What to produce: Restate the records that follow word for word; no pictures should appear.

○ ○ ○

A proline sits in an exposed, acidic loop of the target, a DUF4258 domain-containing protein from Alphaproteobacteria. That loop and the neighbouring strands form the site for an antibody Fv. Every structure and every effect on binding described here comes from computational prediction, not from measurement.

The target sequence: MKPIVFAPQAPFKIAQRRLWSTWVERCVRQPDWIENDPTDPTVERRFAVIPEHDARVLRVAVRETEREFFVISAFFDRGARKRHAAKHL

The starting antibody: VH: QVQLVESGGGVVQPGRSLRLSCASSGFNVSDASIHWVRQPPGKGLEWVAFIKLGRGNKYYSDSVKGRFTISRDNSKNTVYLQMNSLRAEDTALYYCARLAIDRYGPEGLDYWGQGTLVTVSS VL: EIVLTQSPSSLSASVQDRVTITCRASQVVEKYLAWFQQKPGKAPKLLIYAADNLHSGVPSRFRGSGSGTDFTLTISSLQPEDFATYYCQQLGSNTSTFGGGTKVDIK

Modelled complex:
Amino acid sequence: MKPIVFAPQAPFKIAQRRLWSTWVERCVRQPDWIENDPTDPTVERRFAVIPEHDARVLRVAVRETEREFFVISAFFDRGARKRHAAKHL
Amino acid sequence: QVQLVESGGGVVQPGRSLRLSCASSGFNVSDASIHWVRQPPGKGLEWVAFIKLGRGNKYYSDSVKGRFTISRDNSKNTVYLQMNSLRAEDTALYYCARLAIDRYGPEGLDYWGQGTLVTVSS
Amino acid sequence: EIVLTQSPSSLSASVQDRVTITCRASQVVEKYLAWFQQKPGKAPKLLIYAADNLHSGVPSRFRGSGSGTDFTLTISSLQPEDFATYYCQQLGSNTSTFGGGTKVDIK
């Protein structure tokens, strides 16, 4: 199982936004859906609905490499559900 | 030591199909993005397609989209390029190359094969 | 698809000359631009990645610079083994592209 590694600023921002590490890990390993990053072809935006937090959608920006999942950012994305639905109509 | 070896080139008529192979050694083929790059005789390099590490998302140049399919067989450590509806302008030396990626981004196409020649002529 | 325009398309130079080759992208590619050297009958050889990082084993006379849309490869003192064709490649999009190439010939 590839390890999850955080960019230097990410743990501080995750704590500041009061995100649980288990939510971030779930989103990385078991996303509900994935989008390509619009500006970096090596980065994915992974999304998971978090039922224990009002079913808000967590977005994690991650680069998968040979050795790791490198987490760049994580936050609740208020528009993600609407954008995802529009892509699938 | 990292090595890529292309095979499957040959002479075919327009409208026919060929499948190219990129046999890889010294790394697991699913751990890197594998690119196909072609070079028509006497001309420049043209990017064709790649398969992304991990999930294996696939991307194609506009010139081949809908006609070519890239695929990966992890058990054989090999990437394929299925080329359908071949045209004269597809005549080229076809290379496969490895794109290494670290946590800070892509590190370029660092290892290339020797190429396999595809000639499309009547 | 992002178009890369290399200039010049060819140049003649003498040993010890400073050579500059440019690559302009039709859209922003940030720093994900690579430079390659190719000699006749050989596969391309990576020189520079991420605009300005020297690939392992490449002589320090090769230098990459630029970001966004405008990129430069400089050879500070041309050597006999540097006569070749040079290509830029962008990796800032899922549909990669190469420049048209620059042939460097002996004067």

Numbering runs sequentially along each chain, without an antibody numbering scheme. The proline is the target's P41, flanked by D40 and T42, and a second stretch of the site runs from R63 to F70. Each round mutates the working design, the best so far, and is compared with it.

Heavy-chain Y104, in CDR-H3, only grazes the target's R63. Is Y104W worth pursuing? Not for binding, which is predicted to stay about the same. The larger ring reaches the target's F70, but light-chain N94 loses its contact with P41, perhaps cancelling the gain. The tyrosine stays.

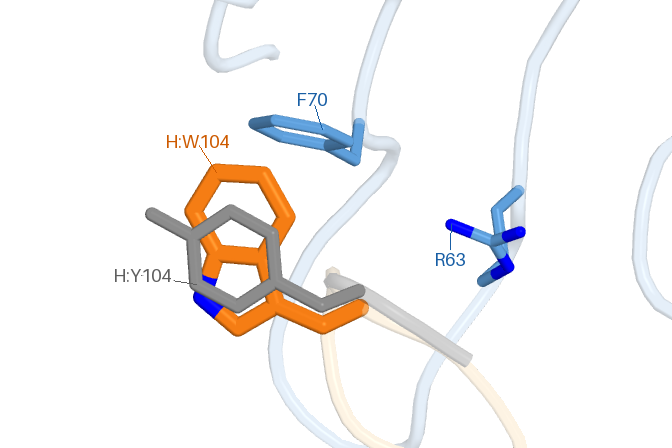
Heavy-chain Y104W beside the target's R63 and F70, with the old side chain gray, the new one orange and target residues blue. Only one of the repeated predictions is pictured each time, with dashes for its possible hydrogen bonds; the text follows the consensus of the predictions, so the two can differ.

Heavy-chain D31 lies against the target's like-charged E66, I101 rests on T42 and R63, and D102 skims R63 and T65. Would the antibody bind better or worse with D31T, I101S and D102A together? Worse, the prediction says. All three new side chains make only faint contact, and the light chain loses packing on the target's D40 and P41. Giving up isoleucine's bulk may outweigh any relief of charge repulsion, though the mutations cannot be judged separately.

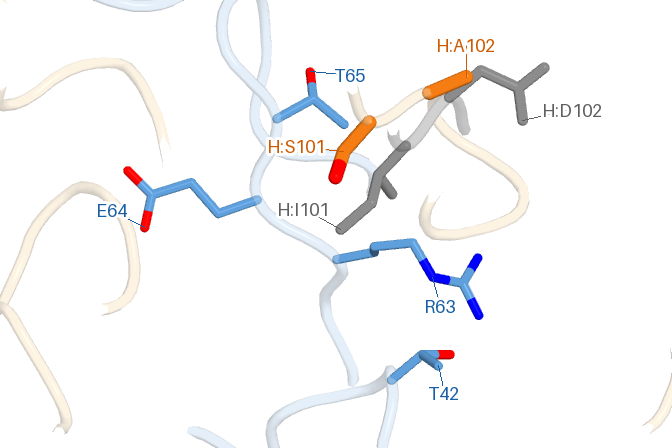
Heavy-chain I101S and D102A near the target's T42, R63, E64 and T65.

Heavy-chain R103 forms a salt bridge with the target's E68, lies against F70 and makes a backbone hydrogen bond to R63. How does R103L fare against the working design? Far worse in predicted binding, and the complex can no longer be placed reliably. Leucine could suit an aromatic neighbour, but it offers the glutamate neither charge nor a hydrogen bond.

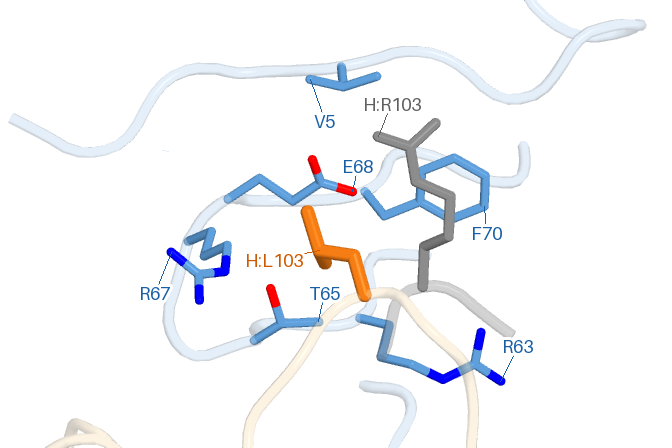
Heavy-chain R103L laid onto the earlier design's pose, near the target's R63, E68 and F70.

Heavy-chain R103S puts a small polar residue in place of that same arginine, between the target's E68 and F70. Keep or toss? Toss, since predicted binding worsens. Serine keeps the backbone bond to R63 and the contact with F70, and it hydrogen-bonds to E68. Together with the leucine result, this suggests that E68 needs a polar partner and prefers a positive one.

○ ○ ○

Output of the task:
A proline sits in an exposed, acidic loop of the target, a DUF4258 domain-containing protein from Alphaproteobacteria. That loop and the neighbouring strands form the site for an antibody Fv. Every structure and every effect on binding described here comes from computational prediction, not from measurement.

The target sequence: MKPIVFAPQAPFKIAQRRLWSTWVERCVRQPDWIENDPTDPTVERRFAVIPEHDARVLRVAVRETEREFFVISAFFDRGARKRHAAKHL

The starting antibody: VH: QVQLVESGGGVVQPGRSLRLSCASSGFNVSDASIHWVRQPPGKGLEWVAFIKLGRGNKYYSDSVKGRFTISRDNSKNTVYLQMNSLRAEDTALYYCARLAIDRYGPEGLDYWGQGTLVTVSS VL: EIVLTQSPSSLSASVQDRVTITCRASQVVEKYLAWFQQKPGKAPKLLIYAADNLHSGVPSRFRGSGSGTDFTLTISSLQPEDFATYYCQQLGSNTSTFGGGTKVDIK

Modelled complex:
Amino acid sequence: MKPIVFAPQAPFKIAQRRLWSTWVERCVRQPDWIENDPTDPTVERRFAVIPEHDARVLRVAVRETEREFFVISAFFDRGARKRHAAKHL
Amino acid sequence: QVQLVESGGGVVQPGRSLRLSCASSGFNVSDASIHWVRQPPGKGLEWVAFIKLGRGNKYYSDSVKGRFTISRDNSKNTVYLQMNSLRAEDTALYYCARLAIDRYGPEGLDYWGQGTLVTVSS
Amino acid sequence: EIVLTQSPSSLSASVQDRVTITCRASQVVEKYLAWFQQKPGKAPKLLIYAADNLHSGVPSRFRGSGSGTDFTLTISSLQPEDFATYYCQQLGSNTSTFGGGTKVDIK
């Protein structure tokens, strides 16, 4: 199982936004859906609905490499559900 | 030591199909993005397609989209390029190359094969 | 698809000359631009990645610079083994592209 590694600023921002590490890990390993990053072809935006937090959608920006999942950012994305639905109509 | 070896080139008529192979050694083929790059005789390099590490998302140049399919067989450590509806302008030396990626981004196409020649002529 | 325009398309130079080759992208590619050297009958050889990082084993006379849309490869003192064709490649999009190439010939 590839390890999850955080960019230097990410743990501080995750704590500041009061995100649980288990939510971030779930989103990385078991996303509900994935989008390509619009500006970096090596980065994915992974999304998971978090039922224990009002079913808000967590977005994690991650680069998968040979050795790791490198987490760049994580936050609740208020528009993600609407954008995802529009892509699938 | 990292090595890529292309095979499957040959002479075919327009409208026919060929499948190219990129046999890889010294790394697991699913751990890197594998690119196909072609070079028509006497001309420049043209990017064709790649398969992304991990999930294996696939991307194609506009010139081949809908006609070519890239695929990966992890058990054989090999990437394929299925080329359908071949045209004269597809005549080229076809290379496969490895794109290494670290946590800070892509590190370029660092290892290339020797190429396999595809000639499309009547 | 992002178009890369290399200039010049060819140049003649003498040993010890400073050579500059440019690559302009039709859209922003940030720093994900690579430079390659190719000699006749050989596969391309990576020189520079991420605009300005020297690939392992490449002589320090090769230098990459630029970001966004405008990129430069400089050879500070041309050597006999540097006569070749040079290509830029962008990796800032899922549909990669190469420049048209620059042939460097002996004067």

Numbering runs sequentially along each chain, without an antibody numbering scheme. The proline is the target's P41, flanked by D40 and T42, and a second stretch of the site runs from R63 to F70. Each round mutates the working design, the best so far, and is compared with it.

Heavy-chain Y104, in CDR-H3, only grazes the target's R63. Is Y104W worth pursuing? Not for binding, which is predicted to stay about the same. The larger ring reaches the target's F70, but light-chain N94 loses its contact with P41, perhaps cancelling the gain. The tyrosine stays.

Heavy-chain Y104W beside the target's R63 and F70, with the old side chain gray, the new one orange and target residues blue. Only one of the repeated predictions is pictured each time, with dashes for its possible hydrogen bonds; the text follows the consensus of the predictions, so the two can differ.

Heavy-chain D31 lies against the target's like-charged E66, I101 rests on T42 and R63, and D102 skims R63 and T65. Would the antibody bind better or worse with D31T, I101S and D102A together? Worse, the prediction says. All three new side chains make only faint contact, and the light chain loses packing on the target's D40 and P41. Giving up isoleucine's bulk may outweigh any relief of charge repulsion, though the mutations cannot be judged separately.

Heavy-chain I101S and D102A near the target's T42, R63, E64 and T65.

Heavy-chain R103 forms a salt bridge with the target's E68, lies against F70 and makes a backbone hydrogen bond to R63. How does R103L fare against the working design? Far worse in predicted binding, and the complex can no longer be placed reliably. Leucine could suit an aromatic neighbour, but it offers the glutamate neither charge nor a hydrogen bond.

Heavy-chain R103L laid onto the earlier design's pose, near the target's R63, E68 and F70.

Heavy-chain R103S puts a small polar residue in place of that same arginine, between the target's E68 and F70. Keep or toss? Toss, since predicted binding worsens. Serine keeps the backbone bond to R63 and the contact with F70, and it hydrogen-bonds to E68. Together with the leucine result, this suggests that E68 needs a polar partner and prefers a positive one.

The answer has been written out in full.